__Brief__:
Repeat exactly, and only, the lines below starting at the line that contains "Result: Yes, a firmer" and ending at the line that contains "Would L23T with", inclusive of both.

__Dataset entries__:
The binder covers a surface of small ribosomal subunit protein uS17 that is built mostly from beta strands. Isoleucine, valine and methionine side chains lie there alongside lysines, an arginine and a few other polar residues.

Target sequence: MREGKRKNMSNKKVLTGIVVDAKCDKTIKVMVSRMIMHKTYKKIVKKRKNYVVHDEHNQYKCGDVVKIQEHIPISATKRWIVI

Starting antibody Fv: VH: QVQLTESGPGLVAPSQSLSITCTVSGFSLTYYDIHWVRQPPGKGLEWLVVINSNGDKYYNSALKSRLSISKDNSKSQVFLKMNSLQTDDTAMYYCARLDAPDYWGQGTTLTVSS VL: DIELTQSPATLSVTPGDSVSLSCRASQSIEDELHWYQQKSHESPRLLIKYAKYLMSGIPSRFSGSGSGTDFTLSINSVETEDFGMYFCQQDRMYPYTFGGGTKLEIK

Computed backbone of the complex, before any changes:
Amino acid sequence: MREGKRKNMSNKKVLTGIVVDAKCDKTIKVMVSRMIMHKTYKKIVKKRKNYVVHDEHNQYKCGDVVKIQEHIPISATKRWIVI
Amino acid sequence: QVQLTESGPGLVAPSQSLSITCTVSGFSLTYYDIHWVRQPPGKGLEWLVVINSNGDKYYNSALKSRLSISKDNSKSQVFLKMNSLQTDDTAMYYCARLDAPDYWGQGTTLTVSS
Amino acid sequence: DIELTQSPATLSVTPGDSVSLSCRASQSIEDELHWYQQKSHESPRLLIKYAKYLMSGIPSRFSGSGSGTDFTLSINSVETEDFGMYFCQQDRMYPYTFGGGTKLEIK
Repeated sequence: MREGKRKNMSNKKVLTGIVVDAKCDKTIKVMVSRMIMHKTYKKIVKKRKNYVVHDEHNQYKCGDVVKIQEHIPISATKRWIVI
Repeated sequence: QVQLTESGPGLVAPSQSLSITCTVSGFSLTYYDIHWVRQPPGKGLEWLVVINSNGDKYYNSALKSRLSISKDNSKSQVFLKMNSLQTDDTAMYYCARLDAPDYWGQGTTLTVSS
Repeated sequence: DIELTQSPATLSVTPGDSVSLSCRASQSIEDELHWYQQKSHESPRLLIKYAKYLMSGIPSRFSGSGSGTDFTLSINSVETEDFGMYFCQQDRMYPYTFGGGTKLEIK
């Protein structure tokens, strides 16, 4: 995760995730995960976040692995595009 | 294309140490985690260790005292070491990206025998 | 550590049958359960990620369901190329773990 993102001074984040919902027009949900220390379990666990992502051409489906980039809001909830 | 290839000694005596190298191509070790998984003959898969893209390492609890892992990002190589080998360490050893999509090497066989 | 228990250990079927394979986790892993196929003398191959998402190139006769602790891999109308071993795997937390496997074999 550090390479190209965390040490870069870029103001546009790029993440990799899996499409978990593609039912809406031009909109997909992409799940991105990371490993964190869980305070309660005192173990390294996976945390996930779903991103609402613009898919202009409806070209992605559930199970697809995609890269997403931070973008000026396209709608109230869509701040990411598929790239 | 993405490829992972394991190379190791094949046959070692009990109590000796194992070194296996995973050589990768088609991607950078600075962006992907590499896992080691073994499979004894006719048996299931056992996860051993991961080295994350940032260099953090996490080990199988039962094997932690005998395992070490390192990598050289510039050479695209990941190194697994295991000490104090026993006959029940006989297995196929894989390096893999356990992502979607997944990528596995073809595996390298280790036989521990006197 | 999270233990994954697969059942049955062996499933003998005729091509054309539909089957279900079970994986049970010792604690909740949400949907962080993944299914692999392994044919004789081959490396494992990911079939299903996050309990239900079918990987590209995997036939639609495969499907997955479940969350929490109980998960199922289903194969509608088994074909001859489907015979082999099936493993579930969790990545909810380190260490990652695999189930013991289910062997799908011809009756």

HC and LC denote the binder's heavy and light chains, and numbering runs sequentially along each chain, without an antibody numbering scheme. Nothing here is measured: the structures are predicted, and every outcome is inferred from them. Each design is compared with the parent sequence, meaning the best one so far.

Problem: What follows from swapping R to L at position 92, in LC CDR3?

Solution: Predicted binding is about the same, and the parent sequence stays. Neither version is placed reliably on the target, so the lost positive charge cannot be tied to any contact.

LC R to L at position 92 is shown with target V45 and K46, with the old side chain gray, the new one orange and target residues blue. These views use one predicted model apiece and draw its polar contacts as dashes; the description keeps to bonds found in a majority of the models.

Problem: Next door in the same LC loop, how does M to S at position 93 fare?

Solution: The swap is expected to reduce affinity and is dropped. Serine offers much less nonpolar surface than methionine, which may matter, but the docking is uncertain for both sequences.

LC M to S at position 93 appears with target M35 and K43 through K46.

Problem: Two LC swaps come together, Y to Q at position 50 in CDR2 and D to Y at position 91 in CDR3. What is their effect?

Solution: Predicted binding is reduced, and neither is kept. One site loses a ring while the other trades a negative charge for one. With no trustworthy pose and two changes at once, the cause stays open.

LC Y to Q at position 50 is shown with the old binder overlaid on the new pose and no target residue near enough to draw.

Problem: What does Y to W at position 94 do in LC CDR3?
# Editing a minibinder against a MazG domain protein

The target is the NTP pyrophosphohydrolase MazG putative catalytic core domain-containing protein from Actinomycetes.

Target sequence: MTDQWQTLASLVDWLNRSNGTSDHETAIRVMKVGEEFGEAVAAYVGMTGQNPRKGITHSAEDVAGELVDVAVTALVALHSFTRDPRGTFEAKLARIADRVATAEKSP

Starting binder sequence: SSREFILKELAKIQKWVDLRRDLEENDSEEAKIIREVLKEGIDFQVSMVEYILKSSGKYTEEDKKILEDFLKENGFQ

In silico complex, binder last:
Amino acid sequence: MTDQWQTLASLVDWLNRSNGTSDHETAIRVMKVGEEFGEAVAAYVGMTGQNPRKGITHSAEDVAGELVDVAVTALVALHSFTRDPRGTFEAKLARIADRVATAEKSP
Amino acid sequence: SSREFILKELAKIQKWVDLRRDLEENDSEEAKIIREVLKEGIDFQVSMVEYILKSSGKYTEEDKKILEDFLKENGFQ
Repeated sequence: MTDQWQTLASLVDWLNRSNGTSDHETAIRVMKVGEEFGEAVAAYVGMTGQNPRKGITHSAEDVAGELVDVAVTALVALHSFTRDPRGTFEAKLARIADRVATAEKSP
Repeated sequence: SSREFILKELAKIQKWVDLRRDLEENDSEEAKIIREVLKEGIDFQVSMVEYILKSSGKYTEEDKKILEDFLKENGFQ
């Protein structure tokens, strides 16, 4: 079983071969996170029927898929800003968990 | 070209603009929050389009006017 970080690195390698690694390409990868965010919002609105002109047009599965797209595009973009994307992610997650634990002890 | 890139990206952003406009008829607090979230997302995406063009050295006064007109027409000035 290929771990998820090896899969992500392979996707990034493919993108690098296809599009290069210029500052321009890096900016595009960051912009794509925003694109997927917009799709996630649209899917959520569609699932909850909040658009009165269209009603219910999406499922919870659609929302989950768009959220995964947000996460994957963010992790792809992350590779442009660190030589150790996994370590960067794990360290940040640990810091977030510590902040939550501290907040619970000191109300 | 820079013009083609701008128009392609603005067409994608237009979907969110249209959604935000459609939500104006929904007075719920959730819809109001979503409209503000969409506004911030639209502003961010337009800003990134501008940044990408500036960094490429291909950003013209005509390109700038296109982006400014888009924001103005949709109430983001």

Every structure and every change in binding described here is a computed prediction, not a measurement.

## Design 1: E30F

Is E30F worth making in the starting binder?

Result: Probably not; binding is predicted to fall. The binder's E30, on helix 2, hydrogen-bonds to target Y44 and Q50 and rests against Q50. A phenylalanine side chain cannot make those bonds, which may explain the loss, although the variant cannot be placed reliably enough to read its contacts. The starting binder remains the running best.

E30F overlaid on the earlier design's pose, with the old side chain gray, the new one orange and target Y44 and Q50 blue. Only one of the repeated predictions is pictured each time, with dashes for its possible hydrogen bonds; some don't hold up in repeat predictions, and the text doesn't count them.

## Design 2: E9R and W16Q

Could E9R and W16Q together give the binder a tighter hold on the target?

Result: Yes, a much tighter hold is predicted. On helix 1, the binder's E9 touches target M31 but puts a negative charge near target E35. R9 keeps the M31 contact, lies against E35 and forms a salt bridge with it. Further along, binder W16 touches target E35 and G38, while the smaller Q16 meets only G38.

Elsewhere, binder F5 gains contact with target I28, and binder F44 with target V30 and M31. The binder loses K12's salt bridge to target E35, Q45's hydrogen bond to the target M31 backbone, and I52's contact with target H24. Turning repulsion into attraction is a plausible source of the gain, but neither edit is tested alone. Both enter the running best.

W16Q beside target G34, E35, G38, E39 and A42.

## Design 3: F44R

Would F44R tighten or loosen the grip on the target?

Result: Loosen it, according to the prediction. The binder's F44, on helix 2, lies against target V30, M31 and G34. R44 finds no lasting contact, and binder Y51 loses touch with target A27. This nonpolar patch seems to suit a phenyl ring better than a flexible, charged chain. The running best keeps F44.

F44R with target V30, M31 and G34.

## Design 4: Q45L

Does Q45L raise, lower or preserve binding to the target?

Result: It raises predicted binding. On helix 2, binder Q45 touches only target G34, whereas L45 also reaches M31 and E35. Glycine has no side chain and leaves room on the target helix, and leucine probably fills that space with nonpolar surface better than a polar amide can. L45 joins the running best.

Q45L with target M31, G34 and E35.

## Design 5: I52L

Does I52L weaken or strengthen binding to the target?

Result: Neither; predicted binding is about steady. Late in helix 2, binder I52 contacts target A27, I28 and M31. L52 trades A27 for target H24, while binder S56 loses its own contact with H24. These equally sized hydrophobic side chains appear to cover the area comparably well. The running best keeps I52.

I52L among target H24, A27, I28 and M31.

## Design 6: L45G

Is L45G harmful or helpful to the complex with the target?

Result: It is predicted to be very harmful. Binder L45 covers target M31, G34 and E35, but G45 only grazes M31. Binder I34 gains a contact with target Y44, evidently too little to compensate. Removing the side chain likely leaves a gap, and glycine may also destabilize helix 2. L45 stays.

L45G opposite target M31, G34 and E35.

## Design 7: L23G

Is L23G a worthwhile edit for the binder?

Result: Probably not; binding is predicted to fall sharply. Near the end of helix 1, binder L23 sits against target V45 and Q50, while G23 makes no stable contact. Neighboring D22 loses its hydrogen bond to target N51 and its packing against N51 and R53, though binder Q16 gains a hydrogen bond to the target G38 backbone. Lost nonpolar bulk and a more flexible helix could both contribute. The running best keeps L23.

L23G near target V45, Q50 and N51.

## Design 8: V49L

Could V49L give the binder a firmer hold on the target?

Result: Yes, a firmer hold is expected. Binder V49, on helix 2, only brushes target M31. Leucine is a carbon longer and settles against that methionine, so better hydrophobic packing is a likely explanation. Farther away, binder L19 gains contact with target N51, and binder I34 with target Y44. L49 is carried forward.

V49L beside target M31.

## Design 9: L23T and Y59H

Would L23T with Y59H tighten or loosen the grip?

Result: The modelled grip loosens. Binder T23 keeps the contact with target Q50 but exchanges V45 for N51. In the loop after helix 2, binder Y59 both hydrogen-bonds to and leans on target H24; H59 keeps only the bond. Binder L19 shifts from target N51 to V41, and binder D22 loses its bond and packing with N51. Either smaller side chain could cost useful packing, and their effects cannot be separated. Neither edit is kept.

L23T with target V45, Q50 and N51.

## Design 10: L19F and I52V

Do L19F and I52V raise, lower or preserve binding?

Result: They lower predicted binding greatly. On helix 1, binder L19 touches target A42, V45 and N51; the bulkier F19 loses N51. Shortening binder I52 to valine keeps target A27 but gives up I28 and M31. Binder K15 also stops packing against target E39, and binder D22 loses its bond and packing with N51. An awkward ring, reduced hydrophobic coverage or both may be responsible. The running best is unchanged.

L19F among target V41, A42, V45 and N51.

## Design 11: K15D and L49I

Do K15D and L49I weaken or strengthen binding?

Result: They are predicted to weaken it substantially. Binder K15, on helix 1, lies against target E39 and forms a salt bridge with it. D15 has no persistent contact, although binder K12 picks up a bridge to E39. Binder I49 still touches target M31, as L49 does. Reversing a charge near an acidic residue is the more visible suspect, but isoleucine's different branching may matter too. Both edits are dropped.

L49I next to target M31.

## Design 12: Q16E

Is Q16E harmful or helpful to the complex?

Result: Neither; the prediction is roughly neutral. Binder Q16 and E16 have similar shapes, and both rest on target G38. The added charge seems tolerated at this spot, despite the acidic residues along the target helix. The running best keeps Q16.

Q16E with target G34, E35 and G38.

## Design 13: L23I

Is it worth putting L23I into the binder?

__Task response__:
Result: Yes, a firmer hold is expected. Binder V49, on helix 2, only brushes target M31. Leucine is a carbon longer and settles against that methionine, so better hydrophobic packing is a likely explanation. Farther away, binder L19 gains contact with target N51, and binder I34 with target Y44. L49 is carried forward.

V49L beside target M31.

## Design 9: L23T and Y59H

Would L23T with Y59H tighten or loosen the grip?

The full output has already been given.